• Problem description: Say only the number of lines in the entries below that contain "Amino".

--- START ---

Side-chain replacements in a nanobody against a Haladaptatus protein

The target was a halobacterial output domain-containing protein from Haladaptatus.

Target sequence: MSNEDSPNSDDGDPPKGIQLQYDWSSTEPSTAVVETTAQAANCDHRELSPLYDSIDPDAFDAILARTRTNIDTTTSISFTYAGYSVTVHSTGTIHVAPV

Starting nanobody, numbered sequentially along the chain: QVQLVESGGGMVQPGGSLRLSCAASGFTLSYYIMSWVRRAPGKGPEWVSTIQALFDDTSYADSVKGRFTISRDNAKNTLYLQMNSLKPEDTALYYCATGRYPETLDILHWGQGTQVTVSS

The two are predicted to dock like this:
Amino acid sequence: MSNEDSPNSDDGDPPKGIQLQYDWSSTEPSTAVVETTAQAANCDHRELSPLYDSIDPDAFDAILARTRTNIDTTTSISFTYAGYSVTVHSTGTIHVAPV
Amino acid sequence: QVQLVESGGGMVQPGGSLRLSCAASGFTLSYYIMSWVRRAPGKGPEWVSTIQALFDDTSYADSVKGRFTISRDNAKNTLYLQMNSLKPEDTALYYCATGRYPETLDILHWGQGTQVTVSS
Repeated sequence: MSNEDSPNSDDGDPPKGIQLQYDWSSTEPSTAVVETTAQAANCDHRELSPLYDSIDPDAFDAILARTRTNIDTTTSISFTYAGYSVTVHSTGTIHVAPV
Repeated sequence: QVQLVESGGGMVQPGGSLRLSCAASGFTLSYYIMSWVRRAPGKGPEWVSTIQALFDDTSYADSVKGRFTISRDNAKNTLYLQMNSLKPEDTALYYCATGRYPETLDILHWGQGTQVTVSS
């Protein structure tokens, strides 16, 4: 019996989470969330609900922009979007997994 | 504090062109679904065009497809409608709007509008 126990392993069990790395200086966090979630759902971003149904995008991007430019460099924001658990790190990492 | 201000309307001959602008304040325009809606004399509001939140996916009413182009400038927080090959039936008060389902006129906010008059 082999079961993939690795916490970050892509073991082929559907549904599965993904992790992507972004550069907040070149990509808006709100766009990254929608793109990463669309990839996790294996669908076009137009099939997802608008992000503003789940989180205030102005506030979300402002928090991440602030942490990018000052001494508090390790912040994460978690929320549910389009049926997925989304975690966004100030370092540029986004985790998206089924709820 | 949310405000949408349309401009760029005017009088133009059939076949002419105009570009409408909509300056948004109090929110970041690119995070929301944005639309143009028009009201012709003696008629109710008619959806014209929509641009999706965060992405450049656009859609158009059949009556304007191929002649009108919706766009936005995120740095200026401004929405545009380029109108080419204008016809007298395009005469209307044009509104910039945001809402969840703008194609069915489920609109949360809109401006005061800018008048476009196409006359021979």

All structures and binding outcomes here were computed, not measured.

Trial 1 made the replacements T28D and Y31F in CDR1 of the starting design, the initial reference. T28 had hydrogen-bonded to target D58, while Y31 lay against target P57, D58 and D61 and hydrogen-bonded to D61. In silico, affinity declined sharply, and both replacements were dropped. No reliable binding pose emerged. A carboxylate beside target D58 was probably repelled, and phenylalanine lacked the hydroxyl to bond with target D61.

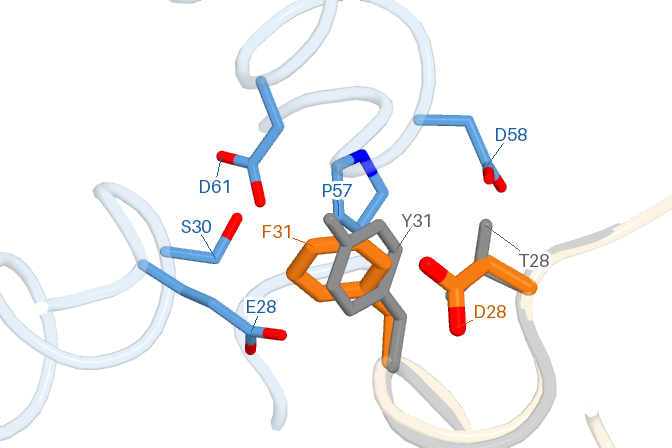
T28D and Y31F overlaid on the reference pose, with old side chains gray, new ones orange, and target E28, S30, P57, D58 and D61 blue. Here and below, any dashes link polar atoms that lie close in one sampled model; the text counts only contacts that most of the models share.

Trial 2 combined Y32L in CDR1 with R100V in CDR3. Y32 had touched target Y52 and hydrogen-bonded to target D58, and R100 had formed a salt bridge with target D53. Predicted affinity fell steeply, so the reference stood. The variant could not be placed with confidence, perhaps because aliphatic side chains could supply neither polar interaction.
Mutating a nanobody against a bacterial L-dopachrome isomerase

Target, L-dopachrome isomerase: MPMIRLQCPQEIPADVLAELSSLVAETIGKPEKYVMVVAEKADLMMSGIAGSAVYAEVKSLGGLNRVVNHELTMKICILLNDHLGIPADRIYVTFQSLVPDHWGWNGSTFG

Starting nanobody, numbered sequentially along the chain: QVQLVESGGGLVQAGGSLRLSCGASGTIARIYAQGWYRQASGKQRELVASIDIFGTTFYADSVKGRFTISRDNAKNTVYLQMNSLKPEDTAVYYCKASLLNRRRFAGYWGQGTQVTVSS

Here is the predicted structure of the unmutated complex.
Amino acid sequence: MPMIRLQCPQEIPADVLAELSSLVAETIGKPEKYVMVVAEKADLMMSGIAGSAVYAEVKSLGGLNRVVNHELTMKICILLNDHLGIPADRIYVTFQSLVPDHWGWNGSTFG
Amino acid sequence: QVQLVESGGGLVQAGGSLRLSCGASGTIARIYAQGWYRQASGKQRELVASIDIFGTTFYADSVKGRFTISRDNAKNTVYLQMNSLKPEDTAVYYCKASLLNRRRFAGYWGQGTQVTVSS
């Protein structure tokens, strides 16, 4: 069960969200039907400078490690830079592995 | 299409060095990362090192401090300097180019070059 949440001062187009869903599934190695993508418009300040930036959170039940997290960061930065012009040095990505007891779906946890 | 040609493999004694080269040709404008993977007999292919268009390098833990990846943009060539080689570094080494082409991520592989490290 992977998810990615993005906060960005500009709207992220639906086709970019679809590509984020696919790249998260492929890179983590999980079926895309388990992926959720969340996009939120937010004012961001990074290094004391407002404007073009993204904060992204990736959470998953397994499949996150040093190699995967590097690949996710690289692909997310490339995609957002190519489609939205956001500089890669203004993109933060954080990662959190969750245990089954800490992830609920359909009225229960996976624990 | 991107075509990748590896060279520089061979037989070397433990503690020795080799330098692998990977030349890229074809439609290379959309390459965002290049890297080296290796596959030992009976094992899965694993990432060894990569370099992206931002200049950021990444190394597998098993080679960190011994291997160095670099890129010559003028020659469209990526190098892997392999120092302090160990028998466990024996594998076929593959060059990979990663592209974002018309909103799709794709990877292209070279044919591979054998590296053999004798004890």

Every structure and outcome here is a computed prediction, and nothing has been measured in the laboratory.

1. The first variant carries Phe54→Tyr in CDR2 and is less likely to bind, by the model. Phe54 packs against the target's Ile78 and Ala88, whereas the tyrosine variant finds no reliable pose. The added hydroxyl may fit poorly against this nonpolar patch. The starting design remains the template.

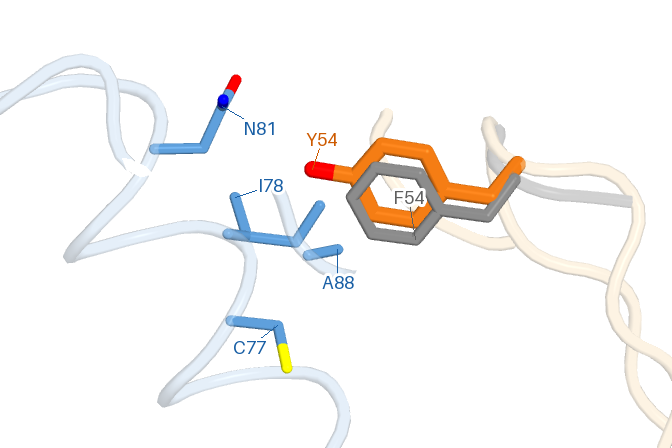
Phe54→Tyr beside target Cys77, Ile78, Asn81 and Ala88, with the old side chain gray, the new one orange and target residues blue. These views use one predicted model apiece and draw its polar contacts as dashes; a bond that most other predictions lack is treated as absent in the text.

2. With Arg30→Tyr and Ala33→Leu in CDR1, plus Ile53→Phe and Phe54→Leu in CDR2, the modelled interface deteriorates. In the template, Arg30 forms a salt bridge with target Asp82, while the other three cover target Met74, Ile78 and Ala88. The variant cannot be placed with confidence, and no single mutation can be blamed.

--- END ---

• The completed task: 4